< Jesaja 31 >

1 Wee dengenen, die in Egypte om hulp aftrekken, en steunen op paarden, en vertrouwen op wagenen, omdat er vele zijn, en op ruiters, omdat die zeer machtig zijn; en zien niet op den Heilige Israels, en zoeken den HEERE niet.
Usæle dei som fer ned til Egyptarland etter hjelp og stolar på hestar og lit på vogner, for di dei er so mange, og på hestfolk, for di dei er so mannsterke, men ikkje skodar etter Israels Heilage og ikkje søkjer Herren!
2 Nochtans is Hij ook wijs, en Hij doet het kwaad komen, en trekt Zijn woorden niet terug; maar Hij zal Zich opmaken tegen het huis der boosdoeners, en tegen de hulp dergenen, die ongerechtigheid werken.
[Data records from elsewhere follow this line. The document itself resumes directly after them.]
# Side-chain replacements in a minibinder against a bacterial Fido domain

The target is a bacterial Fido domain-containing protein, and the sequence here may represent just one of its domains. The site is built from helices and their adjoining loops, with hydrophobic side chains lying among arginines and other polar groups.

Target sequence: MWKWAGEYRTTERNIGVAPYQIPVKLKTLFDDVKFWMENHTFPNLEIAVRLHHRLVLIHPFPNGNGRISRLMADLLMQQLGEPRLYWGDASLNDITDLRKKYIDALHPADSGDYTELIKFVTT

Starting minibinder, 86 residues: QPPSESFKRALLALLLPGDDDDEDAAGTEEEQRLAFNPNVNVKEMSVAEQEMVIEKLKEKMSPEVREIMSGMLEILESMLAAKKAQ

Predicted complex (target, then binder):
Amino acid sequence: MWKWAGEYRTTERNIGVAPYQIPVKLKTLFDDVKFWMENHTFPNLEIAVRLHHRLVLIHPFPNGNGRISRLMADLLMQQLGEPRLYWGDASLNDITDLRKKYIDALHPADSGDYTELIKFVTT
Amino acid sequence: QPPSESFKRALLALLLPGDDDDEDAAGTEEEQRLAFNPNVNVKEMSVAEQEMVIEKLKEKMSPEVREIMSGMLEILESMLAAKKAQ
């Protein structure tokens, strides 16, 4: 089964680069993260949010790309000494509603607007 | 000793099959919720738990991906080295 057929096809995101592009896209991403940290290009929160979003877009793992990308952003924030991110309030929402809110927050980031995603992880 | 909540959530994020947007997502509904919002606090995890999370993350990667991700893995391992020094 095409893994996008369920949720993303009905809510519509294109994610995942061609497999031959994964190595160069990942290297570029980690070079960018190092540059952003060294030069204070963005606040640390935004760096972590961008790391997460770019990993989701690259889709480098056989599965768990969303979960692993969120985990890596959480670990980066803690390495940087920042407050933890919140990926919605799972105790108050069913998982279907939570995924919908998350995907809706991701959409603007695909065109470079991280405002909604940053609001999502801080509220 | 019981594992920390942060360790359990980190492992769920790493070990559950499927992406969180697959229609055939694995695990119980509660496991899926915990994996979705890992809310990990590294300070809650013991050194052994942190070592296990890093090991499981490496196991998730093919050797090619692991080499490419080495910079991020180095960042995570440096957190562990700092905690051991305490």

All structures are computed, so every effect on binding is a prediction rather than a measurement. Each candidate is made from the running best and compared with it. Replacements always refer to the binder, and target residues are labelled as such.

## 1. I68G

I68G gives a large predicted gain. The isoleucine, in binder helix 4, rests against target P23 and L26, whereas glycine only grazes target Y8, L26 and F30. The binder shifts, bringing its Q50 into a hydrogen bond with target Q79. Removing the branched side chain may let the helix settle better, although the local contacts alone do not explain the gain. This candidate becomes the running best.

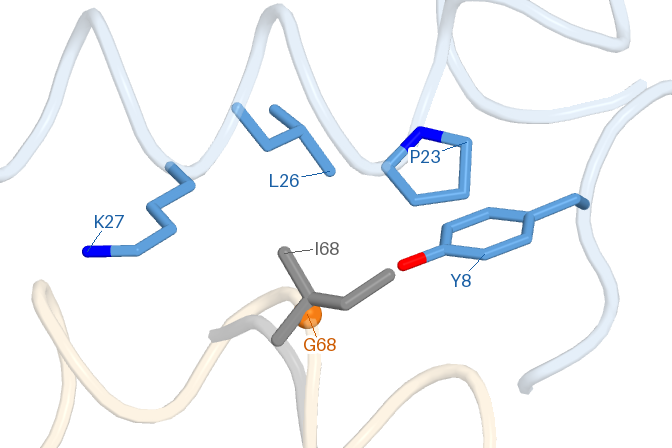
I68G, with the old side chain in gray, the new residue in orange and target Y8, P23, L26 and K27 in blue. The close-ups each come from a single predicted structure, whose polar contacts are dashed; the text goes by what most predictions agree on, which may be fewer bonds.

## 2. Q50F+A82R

Men han og er vis og let ulukka koma, og ordi sine tek han ikkje i seg att, men han reiser seg mot huset åt dei vonde og mot deim som er hjelp for illgjerdsmenner.
3 Want de Egyptenaren zijn mensen, en geen God, en hun paarden zijn vlees, en geen geest; en de HEERE zal Zijn hand uitstrekken, dat de helper struikelen zal, en die geholpen wordt, zal nedervallen, en zij zullen al te zamen te niet komen.
Og egyptarane er menneskje og ikkje Gud, og deira hestar er kjøt og ikkje ånd, og Herren skal retta ut handi si, og hjelparen skal snåva, og den som hev fenge hjelp, falla, og dei skal alle saman ganga til grunns.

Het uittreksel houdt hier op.